V = 200,000m/3600s = 55.6 m/s = Final velocity.

V = Vo + a*t = 55.6
0 + a*3 = 55.6,
a = 18.52 m/s^2.

18.52m/s^2/9.8m/s^2 = 1.89 Times acceleration due to gravity.

To determine how many times the airplane's acceleration is compared to the acceleration due to gravity, we first need to find the values of both accelerations.

Acceleration due to gravity on Earth is approximately 9.8 m/s².

The given information provides the airplane's acceleration, but it is currently given in kilometers per hour. We need to convert it to meters per second to match the units of acceleration due to gravity (m/s²).

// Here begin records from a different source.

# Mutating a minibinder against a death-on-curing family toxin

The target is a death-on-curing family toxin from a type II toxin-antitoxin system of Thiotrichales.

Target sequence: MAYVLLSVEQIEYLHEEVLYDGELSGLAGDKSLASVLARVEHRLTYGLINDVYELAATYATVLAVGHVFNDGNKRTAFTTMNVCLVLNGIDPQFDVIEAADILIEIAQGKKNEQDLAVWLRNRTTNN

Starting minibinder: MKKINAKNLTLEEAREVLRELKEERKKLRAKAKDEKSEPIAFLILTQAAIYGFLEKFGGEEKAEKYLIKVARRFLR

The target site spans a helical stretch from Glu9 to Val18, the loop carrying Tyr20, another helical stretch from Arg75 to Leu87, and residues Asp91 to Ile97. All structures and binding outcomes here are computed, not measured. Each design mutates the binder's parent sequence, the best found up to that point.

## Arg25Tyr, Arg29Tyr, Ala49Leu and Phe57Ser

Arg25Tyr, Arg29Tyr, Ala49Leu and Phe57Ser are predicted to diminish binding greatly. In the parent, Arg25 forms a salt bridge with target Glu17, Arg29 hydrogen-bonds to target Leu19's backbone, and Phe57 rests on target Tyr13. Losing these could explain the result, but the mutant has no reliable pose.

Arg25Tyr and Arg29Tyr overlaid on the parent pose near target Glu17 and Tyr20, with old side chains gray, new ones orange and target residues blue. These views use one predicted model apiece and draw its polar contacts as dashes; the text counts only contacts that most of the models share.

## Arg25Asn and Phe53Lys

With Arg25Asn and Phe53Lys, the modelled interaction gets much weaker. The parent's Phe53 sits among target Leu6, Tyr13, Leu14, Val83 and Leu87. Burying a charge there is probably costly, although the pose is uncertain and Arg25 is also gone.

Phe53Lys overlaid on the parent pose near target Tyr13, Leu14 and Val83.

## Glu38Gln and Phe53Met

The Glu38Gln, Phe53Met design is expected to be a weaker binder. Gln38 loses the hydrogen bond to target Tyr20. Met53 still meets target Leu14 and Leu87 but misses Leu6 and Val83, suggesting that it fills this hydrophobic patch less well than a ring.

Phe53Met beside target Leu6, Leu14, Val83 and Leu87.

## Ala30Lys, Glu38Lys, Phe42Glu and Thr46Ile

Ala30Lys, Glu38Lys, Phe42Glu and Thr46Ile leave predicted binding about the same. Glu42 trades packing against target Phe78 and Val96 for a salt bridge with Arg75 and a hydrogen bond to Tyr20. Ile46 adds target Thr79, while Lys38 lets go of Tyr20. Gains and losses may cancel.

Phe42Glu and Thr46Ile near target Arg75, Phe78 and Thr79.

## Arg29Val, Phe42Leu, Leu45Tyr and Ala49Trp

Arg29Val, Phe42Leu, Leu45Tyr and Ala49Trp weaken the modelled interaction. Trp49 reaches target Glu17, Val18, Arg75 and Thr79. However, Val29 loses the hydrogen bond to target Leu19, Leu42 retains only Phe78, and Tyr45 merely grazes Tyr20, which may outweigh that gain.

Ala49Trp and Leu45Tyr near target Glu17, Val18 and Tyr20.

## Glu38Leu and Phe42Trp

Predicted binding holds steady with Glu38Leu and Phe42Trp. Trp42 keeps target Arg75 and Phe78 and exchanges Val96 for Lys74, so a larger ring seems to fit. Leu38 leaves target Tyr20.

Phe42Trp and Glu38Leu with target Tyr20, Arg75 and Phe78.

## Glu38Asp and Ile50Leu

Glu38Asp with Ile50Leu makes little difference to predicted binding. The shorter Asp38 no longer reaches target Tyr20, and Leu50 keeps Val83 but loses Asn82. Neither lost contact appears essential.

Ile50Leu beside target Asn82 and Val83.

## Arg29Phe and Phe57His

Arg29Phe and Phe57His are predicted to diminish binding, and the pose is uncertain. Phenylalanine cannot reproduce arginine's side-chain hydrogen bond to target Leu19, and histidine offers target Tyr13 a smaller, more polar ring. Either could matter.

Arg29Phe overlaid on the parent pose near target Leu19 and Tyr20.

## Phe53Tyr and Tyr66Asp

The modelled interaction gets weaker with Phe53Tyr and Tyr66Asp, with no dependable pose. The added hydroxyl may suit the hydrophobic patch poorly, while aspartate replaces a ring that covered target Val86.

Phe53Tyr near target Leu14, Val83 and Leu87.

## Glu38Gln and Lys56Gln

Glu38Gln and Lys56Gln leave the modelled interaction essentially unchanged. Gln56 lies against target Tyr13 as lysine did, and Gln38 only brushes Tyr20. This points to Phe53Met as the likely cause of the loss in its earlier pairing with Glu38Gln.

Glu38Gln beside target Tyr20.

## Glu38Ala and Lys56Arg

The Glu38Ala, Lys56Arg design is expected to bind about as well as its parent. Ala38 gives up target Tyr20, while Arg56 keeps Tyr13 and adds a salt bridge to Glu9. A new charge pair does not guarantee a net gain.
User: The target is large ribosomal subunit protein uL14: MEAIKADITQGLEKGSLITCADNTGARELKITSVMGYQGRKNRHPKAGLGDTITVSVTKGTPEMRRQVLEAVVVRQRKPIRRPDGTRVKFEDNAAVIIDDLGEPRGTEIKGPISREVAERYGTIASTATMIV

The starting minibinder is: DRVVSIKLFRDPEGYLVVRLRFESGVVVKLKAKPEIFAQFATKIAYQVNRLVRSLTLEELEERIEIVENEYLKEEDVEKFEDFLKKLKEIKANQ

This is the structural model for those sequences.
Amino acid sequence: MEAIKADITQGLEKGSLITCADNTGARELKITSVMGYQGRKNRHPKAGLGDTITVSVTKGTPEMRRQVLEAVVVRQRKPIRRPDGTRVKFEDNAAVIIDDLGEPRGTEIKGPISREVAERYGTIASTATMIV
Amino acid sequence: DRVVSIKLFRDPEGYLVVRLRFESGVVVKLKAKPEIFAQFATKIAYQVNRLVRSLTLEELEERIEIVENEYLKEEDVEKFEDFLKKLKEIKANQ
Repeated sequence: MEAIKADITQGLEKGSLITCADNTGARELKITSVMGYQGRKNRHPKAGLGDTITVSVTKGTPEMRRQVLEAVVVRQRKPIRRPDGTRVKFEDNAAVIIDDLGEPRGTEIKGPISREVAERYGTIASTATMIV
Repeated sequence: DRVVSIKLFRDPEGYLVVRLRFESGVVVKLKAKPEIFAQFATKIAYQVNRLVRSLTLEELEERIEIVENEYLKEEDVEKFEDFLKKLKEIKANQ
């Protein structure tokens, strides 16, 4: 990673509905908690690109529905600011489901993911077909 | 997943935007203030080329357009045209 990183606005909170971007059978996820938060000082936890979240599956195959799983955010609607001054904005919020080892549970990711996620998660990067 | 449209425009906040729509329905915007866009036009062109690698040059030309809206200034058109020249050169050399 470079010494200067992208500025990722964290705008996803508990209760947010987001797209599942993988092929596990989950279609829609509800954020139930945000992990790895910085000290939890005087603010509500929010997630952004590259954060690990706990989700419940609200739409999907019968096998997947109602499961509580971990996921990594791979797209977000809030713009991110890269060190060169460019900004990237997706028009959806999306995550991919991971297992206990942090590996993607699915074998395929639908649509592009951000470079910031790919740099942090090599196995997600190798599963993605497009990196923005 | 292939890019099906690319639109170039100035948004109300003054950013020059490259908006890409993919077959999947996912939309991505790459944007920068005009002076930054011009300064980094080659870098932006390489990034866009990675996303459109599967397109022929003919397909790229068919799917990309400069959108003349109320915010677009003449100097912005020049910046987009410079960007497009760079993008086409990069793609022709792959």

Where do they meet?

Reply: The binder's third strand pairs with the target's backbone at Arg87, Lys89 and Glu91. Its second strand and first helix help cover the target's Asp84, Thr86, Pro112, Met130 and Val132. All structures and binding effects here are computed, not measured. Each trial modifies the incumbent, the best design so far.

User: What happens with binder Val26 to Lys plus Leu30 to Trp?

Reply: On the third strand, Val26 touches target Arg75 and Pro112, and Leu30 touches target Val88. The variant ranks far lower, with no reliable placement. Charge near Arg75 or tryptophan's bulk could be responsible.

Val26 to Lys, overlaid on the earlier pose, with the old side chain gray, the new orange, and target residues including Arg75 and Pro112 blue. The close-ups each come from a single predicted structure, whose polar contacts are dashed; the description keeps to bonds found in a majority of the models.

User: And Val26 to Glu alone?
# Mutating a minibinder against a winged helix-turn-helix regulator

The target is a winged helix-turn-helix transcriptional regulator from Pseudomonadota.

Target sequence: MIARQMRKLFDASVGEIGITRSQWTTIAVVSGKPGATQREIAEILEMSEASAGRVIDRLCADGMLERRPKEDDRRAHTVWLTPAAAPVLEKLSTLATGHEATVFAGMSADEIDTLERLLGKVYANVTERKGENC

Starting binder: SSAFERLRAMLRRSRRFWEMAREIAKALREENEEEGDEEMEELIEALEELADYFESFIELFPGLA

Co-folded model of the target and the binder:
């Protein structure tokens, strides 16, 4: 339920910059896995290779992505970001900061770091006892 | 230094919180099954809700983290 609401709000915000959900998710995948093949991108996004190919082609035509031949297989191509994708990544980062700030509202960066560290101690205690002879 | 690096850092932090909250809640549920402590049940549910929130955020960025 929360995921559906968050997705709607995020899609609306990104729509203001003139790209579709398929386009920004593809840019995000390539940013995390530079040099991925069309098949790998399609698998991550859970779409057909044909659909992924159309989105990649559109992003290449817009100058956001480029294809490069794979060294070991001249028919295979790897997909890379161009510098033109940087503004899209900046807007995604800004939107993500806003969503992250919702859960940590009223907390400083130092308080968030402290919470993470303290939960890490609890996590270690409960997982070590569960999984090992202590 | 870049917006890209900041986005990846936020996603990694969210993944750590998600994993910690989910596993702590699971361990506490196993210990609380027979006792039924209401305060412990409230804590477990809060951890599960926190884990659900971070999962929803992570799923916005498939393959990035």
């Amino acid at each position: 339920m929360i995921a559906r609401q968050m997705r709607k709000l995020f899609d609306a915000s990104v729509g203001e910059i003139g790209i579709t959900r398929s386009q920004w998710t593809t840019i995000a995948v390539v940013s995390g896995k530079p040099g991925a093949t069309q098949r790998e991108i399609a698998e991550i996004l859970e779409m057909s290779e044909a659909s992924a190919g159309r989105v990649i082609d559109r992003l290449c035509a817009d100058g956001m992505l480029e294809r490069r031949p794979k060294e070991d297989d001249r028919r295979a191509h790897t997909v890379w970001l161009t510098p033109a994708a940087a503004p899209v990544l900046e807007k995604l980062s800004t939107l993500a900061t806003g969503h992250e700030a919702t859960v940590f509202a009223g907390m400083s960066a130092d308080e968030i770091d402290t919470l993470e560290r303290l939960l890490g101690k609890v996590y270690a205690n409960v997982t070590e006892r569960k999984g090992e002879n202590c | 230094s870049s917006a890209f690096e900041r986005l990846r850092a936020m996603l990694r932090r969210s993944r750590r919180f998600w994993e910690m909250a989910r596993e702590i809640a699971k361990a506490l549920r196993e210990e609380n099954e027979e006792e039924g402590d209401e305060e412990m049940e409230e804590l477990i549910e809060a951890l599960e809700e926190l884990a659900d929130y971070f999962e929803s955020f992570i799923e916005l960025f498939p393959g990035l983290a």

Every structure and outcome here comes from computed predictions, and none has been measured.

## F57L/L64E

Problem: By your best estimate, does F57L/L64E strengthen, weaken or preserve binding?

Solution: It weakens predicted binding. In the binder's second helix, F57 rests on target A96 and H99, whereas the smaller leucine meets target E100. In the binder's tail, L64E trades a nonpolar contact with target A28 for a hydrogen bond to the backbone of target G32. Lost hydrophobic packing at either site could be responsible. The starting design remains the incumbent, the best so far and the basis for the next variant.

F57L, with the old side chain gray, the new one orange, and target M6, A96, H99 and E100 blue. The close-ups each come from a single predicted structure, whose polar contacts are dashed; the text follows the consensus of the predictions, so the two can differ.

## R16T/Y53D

Step 1: Convert the airplane's initial and final speeds from km/h to m/s.

Given:
Initial speed (u) = 0 km/h
Final speed (v) = 200 km/h

To convert from km/h to m/s, we use the conversion factor: 1 km/h = 0.2778 m/s.

Initial speed (u) in m/s = 0 km/h * 0.2778 m/s = 0 m/s
Final speed (v) in m/s = 200 km/h * 0.2778 m/s = 55.56 m/s

Step 2: Calculate the airplane's acceleration.

Using the equation:

acceleration (a) = (v - u) / t,

where:
v = final speed,
u = initial speed,
t = time taken,

we can substitute the given values:

acceleration (a) = (55.56 m/s - 0 m/s) / 3 s
acceleration (a) = 55.56 m/s / 3 s
acceleration (a) = 18.52 m/s²

Step 3: Find how many times the airplane's acceleration is compared to the acceleration due to gravity.

Now that we have both accelerations, we can compare them:

number of times = airplane's acceleration / acceleration due to gravity

number of times = 18.52 m/s² / 9.8 m/s²
number of times ≈ 1.89

Therefore, the airplane's acceleration is approximately 1.89 times the acceleration due to gravity.